バーネイズは本の中で職業倫理を語るが、中田氏の解説でその嘘を暴露されている。
「クリール委員会」(米国広報委員会、CPI)=第一次世界大戦への米国内の参戦世論の育成や戦意高揚の維持を目的に結成された組織 のことは無学で知らなかったが、いまに続くプロパガンダの原型となる超重要な歴史だということがわかった。これはいまも解体されていない。どんどん高度化し、いまでもアメリカの力の源泉になっている。その最新形態がジョセフ・ナイの「ソフトパワー」だったが、ナイが退場したいま、どんな形に進化するのか。
とにかく「反共」思想が大前提として植え付けられていることがわかる。
「反共」だから、大企業がどれほど悪さをしても、共産主義よりはましとなる。
そして、本書では「オピニオン・リーダー」をうまく活用するテクニックが詳しく書かれている。

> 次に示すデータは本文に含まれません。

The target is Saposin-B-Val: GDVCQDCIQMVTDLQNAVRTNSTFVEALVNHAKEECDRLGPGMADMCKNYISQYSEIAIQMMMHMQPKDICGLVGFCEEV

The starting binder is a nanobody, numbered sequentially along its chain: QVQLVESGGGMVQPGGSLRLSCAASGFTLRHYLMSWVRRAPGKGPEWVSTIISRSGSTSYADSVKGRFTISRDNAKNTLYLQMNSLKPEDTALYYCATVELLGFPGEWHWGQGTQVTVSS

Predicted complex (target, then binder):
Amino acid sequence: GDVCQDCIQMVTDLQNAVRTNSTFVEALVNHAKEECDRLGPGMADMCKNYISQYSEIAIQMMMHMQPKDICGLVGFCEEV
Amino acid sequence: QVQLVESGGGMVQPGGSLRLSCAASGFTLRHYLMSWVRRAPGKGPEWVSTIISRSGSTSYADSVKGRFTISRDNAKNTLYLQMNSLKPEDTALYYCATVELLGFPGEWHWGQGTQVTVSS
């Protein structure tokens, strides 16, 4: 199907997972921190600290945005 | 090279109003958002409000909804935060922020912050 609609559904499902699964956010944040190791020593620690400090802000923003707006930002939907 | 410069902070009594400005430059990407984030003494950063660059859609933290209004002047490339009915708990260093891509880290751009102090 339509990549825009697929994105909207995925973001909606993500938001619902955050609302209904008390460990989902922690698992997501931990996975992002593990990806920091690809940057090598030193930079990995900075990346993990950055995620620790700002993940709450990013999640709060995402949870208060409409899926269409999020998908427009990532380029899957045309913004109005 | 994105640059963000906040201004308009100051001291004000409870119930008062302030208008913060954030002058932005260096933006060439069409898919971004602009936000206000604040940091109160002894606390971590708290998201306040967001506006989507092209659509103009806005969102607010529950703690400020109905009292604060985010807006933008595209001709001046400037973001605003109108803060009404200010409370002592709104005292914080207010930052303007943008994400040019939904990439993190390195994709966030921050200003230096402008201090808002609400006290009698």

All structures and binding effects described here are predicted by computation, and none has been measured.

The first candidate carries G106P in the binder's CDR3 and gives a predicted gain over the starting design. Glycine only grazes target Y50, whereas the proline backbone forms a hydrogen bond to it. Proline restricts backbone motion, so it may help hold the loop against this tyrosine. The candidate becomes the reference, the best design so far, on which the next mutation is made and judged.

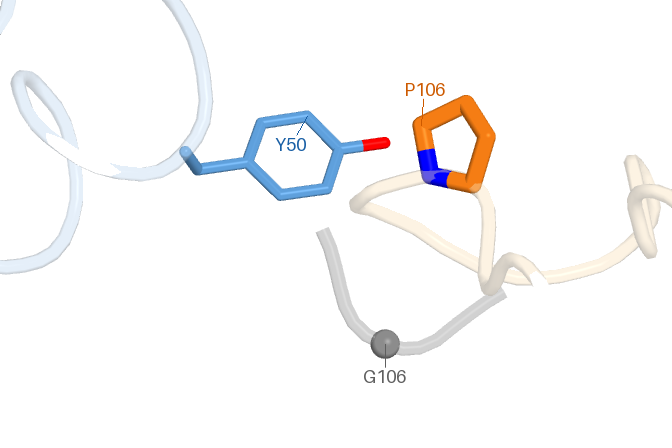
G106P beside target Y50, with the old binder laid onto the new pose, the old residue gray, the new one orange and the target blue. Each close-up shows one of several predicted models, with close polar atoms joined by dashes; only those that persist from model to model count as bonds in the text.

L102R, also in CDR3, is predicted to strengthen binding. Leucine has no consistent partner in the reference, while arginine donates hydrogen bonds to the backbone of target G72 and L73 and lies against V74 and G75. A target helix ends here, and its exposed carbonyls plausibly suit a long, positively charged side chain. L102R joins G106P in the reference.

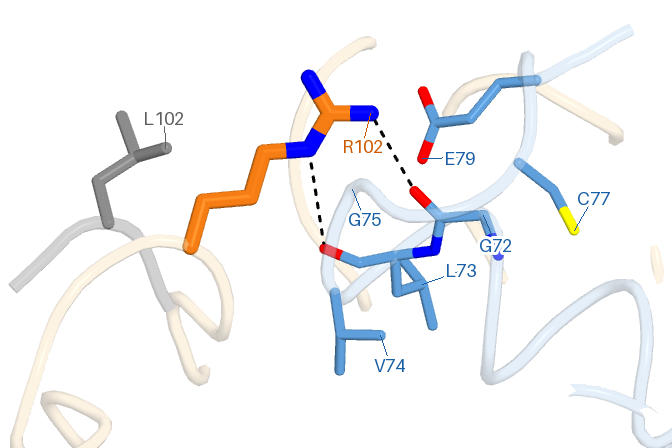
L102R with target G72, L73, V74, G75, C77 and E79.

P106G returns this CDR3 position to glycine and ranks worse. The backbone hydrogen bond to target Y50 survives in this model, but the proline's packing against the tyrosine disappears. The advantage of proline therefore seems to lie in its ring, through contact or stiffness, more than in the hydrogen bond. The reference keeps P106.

これは今で言えばインフルエンサーで、日本でもプロパガンダに加担しているインフルエンサーの顔が何人も思い浮かぶ。
あと、グアテマラのクーデター工作やイラク戦争工作の事例で、「ニューヨーク・タイムズ」のような「リベラル」系新聞も結局信じられないことがわかる。
日本人はメディアリテラシーが世界最低だと思っているので、この本の内容くらいは常識のレベルになって欲しい。
その意味では、この本はPRマン、広告関係者の必読書らしいが、騙される側の消費者、国民にとっても必読書だと思った。